Of the 1.9 million Nigerians infected with HIV, 1,619,133 are receiving treatment, the National AIDS Control Agency said.

This was announced by NACA Director General Dr Gambo Aliyu at a press conference marking World AIDS Day in Abuja on Thursday under the theme “Ending AIDS with Equality: Equal Access to Treatment and Prevention Services”.

Dr. Aliyu said that this year’s WAD aims to promote equal access to marginalized populations among disadvantaged and key affected populations by removing economic, social, cultural and legal barriers to HIV prevention services for vulnerable HIV-infected populations.

HIV is a virus that attacks the body’s immune system and, if left untreated, can cause Acquired Immune Deficiency Syndrome.

WAD is celebrated annually on December 1st to raise awareness, honor those who have passed and celebrate victories such as increased access to curative and preventive services.

Aliyu said: “Nigeria’s success story can be seen in the dramatic reduction in HIV prevalence from 3.4% in 2017 to 1.3% in 2018.

“As of the end of September 2022, we have 1,619,133 people in treatment, a significant jump from 838,020 in 2017. We have grown from 251 treatment sites in 2007 to 2,262 in 2020.

“Numbers of new HIV infections gradually decreased from 103,404 in 2019 to 92,323 in 2021. Key population treatment centers also increased significantly from 10 sites in 2017, increasing coverage from 16,147 to 118 in 2021 , covering more than 221,010 people.”

He added that before COVID-19 there were 27 molecular laboratory testing sites, but now it is being tested at more than 100 molecular testing sites where the virus can be monitored for prevention and treatment purposes.

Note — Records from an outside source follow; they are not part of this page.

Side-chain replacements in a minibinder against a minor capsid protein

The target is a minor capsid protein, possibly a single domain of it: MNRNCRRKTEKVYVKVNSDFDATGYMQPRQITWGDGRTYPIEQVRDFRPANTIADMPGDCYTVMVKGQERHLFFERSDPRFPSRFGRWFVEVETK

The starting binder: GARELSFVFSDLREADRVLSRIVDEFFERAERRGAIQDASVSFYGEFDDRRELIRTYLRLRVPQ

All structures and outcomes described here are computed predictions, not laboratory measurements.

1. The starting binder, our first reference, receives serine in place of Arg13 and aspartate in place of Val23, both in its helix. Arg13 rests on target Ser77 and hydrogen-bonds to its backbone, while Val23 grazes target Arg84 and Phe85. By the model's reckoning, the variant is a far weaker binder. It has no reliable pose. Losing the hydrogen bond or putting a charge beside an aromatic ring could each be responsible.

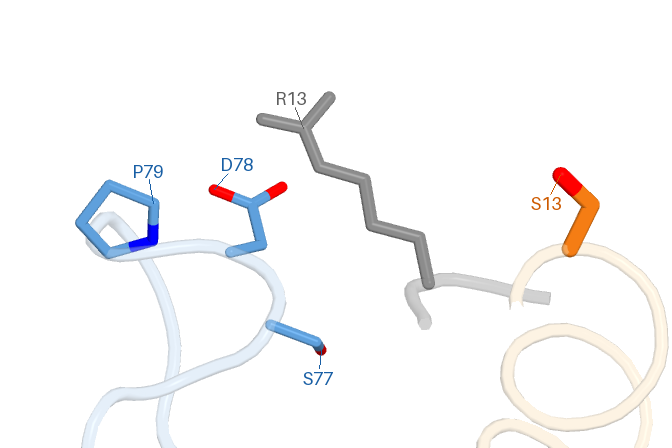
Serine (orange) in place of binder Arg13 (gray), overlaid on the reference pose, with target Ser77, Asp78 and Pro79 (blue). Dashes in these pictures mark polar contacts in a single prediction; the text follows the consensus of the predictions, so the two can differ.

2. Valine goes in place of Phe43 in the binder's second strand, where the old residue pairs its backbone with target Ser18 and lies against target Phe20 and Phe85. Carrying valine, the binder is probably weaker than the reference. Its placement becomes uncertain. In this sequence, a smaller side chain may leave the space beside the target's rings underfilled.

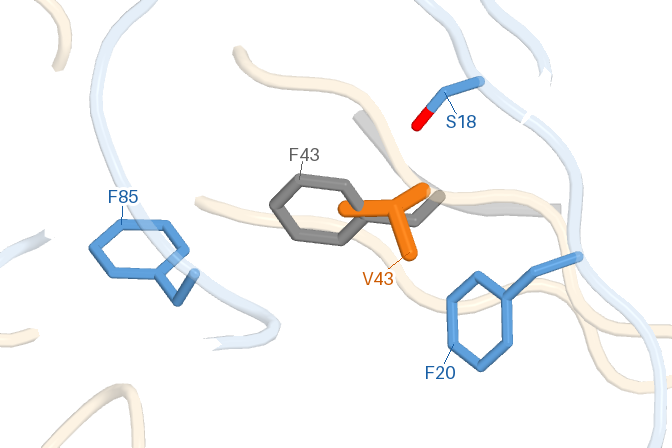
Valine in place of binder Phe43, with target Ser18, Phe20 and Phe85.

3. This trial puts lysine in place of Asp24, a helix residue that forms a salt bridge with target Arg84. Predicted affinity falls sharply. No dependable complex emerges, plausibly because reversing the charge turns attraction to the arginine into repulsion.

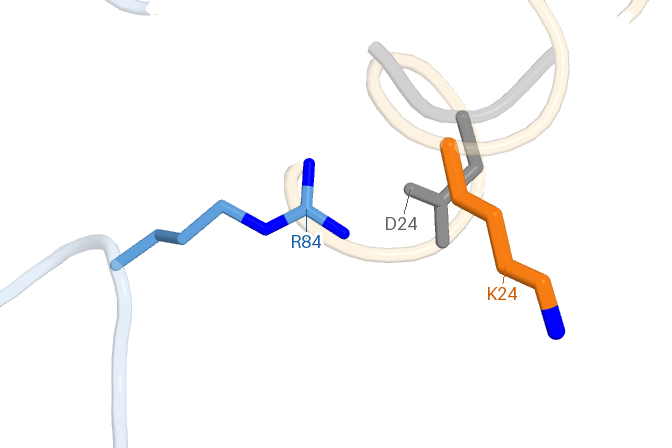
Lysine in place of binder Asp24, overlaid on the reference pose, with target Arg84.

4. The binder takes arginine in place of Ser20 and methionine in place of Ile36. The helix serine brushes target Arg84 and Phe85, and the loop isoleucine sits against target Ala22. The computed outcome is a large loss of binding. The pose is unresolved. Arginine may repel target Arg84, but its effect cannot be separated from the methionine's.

“Through our Alignment 2.0, HIV prevention and treatment is shifting ownership to the states while ensuring continued partnership and donor support.

“The launch of the N62 billion Nigeria Trust Fund is another step towards continued national level funding and ownership of national responses.

“While we maintain the control of the epidemic achieved to date, there will be an increased focus on ensuring that the availability, quality and applicability of HIV treatment, testing and prevention services are improved so that everyone can receive good services.

“Access to prevention, treatment, care and support services will be enhanced for hard-to-reach populations, especially those in conflict-affected communities,” he noted.

For her part, Dr Akudo Ikpeazu, National Coordinator of the National AIDS, Sexually Transmitted Infection Control and Hepatitis Program at the Federal Ministry of Health, said there was a need to address the inequalities that stand in the way of ending the epidemic.

“Today, we have 90 percent of people living with HIV who know their status, 98 percent of us who know their HIV treatment status, and 95 percent who are virally suppressed after treatment,” she said.

“Despite providing free treatment services today, we still have a small number of children under the age of 15 living with HIV who are having difficulty finding and receiving treatment. For children, we have the same statistics as we do for adults, 34%( HIV-infected people who knew their status), 100% of those who knew they were on treatment, and 81% of those who knew they were on treatment had achieved viral suppression.

“We need equal access to essential services, especially for children, pregnant women, key populations and their partners. To do this, we must address and remove all structural barriers that negatively impact access to services in a coherent manner.

“We’ve made some concrete progress this year in addressing these issues of access, including mapping PMTCT to identify all the places where pregnant women access delivery services to find pregnant women with HIV.

“Based on the findings, we are working to expand our service locations from the current 6,000 locations to approximately 40,000 locations in 36 states and the FCT. Our goal is to find all pregnant women and test all of them to ensure that all positive Everyone gets treatment, and making sure we’re able to report every mother who gets tested and gets treated.”

Furthermore, globally, the number of new HIV infections fell by about 32 percent and AIDS-related deaths fell by about 52 percent because they were tested and treated, said Dr Leo Zekeng, UNAIDS country director, can lead a normal life.

“We are here today to remind ourselves that AIDS is still an unfinished business. As of last year, 36 million people died from AIDS and we still have 38 million adults and children living with HIV/AIDS. So, it’s an unfinished business ,” Zeken pointed out.